Do you hate Vista?  Do the vague transparencies of Aero Glass drive you mad?  Does the flashing irritation of User Account Control give you a migraine?  Do you want to crush Vista the way Mirko “Cro Cop” Filipovic crushes his UFC opponents?

Thanks to an ingenious new product by Microsoft, you can.  That’s right, you can sit back and watch Vista crash like a bad party.  Revel in spontaneous reboots.  Taunt Vista as it gets ripped apart by an unstoppable destructive force.

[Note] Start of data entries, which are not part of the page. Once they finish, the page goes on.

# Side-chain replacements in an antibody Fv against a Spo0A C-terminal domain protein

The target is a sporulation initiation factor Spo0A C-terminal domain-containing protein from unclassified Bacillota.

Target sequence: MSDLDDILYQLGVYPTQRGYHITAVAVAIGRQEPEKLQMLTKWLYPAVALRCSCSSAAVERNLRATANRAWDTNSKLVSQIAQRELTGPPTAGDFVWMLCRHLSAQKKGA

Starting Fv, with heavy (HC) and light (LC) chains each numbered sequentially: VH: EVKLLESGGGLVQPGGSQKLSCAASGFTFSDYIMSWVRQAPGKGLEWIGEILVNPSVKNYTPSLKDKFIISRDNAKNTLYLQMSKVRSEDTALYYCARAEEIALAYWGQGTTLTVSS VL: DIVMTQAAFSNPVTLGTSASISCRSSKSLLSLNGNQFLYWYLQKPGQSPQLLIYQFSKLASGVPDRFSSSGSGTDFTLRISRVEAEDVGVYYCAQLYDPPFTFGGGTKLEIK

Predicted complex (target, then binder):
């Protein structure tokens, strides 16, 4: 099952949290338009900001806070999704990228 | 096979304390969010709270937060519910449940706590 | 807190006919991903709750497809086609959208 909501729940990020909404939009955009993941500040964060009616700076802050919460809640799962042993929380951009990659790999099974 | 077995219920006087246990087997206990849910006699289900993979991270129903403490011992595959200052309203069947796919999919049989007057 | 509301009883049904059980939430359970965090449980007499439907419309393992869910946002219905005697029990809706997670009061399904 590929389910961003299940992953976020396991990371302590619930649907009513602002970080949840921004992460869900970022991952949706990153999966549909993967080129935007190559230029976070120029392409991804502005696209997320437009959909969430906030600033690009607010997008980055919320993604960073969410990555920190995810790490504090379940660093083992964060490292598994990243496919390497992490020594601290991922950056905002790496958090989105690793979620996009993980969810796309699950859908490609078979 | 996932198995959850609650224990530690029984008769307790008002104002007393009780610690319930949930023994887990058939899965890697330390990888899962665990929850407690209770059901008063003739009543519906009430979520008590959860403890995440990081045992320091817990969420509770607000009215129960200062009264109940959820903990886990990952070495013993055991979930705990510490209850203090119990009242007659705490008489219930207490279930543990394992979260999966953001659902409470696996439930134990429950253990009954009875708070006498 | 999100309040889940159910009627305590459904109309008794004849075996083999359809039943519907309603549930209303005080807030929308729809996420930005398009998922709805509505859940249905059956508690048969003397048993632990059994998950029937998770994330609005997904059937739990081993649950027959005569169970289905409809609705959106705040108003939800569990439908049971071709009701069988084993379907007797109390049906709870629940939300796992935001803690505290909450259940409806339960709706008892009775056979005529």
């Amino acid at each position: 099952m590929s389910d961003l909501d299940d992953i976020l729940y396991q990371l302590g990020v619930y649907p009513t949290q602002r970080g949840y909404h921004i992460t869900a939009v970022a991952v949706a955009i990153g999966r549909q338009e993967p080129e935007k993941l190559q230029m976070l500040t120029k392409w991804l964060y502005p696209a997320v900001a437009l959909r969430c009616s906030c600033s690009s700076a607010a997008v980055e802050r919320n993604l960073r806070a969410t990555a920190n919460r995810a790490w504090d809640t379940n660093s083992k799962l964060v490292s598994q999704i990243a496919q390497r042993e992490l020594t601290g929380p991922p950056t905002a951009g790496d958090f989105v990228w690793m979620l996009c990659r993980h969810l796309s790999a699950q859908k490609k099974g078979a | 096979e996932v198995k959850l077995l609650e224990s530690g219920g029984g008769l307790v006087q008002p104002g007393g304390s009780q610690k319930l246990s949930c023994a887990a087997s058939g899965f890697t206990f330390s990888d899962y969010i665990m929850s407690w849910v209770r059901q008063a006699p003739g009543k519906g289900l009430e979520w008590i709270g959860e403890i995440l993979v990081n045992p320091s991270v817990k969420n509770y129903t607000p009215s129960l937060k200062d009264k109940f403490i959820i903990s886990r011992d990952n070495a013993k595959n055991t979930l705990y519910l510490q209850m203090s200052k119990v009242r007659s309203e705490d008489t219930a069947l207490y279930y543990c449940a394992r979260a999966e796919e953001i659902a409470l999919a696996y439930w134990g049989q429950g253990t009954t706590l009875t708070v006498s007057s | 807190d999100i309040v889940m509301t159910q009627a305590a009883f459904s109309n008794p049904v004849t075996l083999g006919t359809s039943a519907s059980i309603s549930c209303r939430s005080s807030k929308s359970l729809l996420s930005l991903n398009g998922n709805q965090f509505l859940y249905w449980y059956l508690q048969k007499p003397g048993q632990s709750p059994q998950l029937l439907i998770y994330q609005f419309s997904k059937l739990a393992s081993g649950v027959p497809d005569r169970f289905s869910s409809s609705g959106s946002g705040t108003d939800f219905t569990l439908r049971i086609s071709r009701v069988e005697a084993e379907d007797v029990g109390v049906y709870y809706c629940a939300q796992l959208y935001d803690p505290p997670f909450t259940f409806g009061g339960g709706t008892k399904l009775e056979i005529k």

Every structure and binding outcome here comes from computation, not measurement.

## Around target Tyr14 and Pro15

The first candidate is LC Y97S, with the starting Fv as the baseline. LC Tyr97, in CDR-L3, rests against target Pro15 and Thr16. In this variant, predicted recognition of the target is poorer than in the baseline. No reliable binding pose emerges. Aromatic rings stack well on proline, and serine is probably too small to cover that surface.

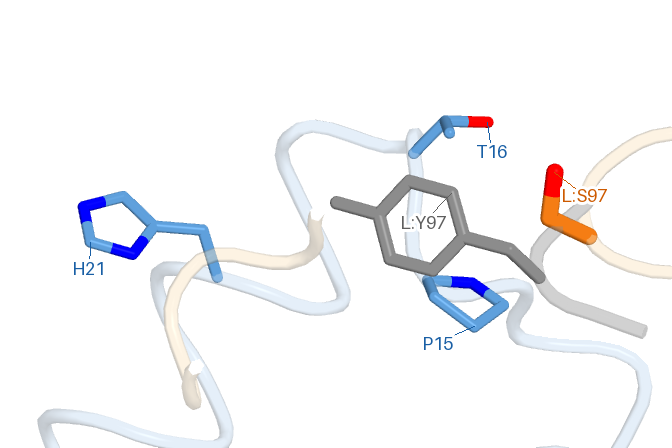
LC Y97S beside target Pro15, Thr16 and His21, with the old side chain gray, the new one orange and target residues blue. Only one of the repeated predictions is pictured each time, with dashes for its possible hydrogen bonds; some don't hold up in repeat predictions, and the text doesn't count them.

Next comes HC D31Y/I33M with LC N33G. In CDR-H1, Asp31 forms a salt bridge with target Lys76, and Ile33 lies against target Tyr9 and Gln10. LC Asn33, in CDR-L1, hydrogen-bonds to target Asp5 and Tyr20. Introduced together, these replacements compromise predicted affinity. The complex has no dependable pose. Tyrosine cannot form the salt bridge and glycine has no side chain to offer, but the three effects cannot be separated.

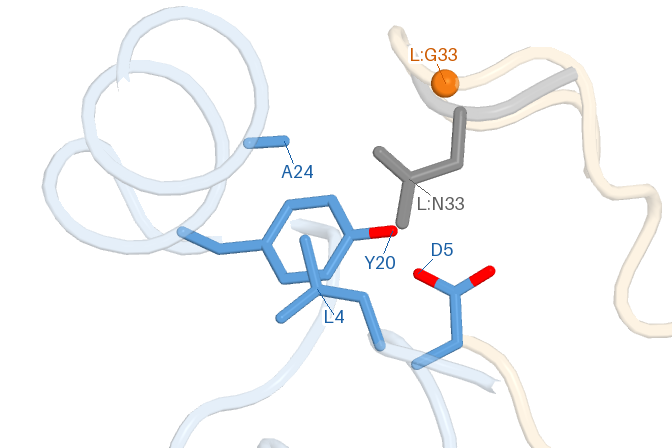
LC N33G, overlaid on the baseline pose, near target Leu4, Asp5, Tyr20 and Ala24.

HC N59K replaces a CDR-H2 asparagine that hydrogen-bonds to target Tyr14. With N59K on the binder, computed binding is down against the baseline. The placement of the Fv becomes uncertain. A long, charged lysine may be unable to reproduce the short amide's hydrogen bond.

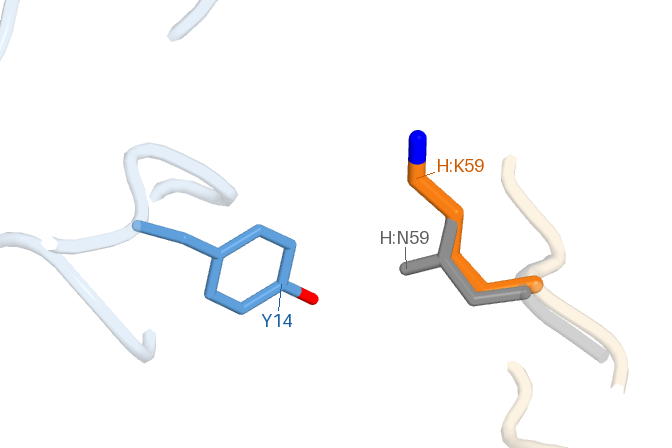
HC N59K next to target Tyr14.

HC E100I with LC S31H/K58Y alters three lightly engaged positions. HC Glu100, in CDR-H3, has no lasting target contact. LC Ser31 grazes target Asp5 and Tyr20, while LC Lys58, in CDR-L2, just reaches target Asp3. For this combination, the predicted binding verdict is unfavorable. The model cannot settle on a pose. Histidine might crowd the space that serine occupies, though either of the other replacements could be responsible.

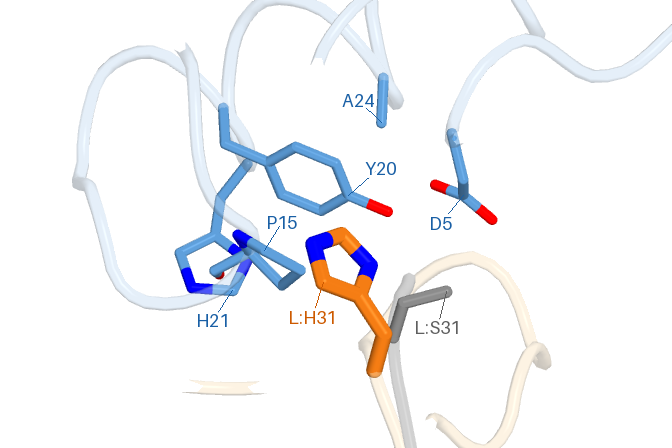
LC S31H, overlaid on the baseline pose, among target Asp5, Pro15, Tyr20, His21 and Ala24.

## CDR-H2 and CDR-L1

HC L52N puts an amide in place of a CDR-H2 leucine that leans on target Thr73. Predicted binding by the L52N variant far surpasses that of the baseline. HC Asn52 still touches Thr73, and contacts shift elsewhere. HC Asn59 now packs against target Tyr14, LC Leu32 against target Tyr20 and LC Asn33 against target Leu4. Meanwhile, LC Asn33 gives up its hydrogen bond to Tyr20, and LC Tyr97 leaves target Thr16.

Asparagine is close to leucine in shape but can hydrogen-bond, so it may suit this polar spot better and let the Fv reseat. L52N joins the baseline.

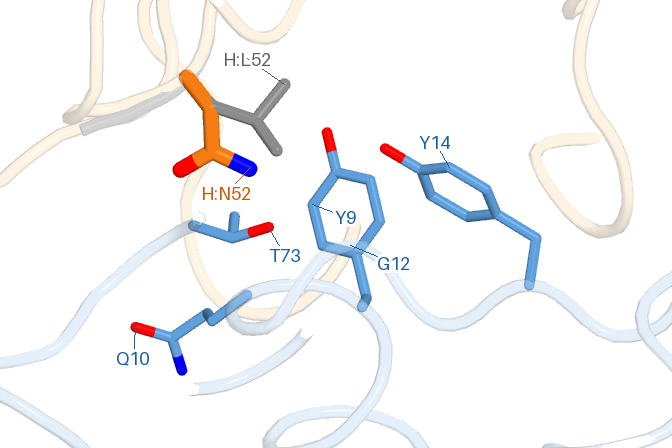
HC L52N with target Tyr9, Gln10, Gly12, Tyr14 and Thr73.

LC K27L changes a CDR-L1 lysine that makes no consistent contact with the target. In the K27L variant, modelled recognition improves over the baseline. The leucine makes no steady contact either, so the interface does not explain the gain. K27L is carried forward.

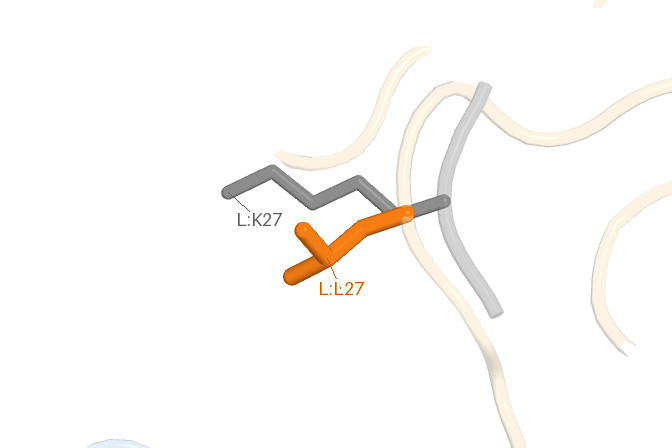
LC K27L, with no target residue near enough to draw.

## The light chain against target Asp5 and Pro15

The code name for Microsoft’s Vista killer is LifeCam VX-6000.  It’s an amazing piece of technology, and it has to be.  Whipping Vista is no easy task.  When the VX-6000 takes its first shot at Vista, it gets rebuffed by a message stating that the software on the CD is not compatible with Vista.  Feeling confident, even cocky, Vista points the way to the newer, Vista compatible software.  But like Cro Cop’s feet, the VX-6000 is just waiting for an opening.  As soon as Vista allows you to install the allegedly updated software, the fight is lost.

Once the VX-6000 is connected to a USB port, Vista realizes it has made a serious tactical error.  Reeling from the blows, Vista first tries to rope-a-dope by freezing up, hoping to fend off the VX-6000′s fury.  It’s only a matter of a few clicks to the head, however, before Vista crashes to the mat in a flurry of spontaneous reboots.

At a recent gathering of Vista haters, some of the attendees did series of skits about their experience trying to install a VX-6000 on a Vista machine.  It won’t be hard to tell who’s playing the VX-6000 and who’s playing the computer.

So if you want to teach Vista a lesson, Microsoft has a cold and unforgiving teacher.  The LifeCam VX-6000- available at military surplus stores everywhere.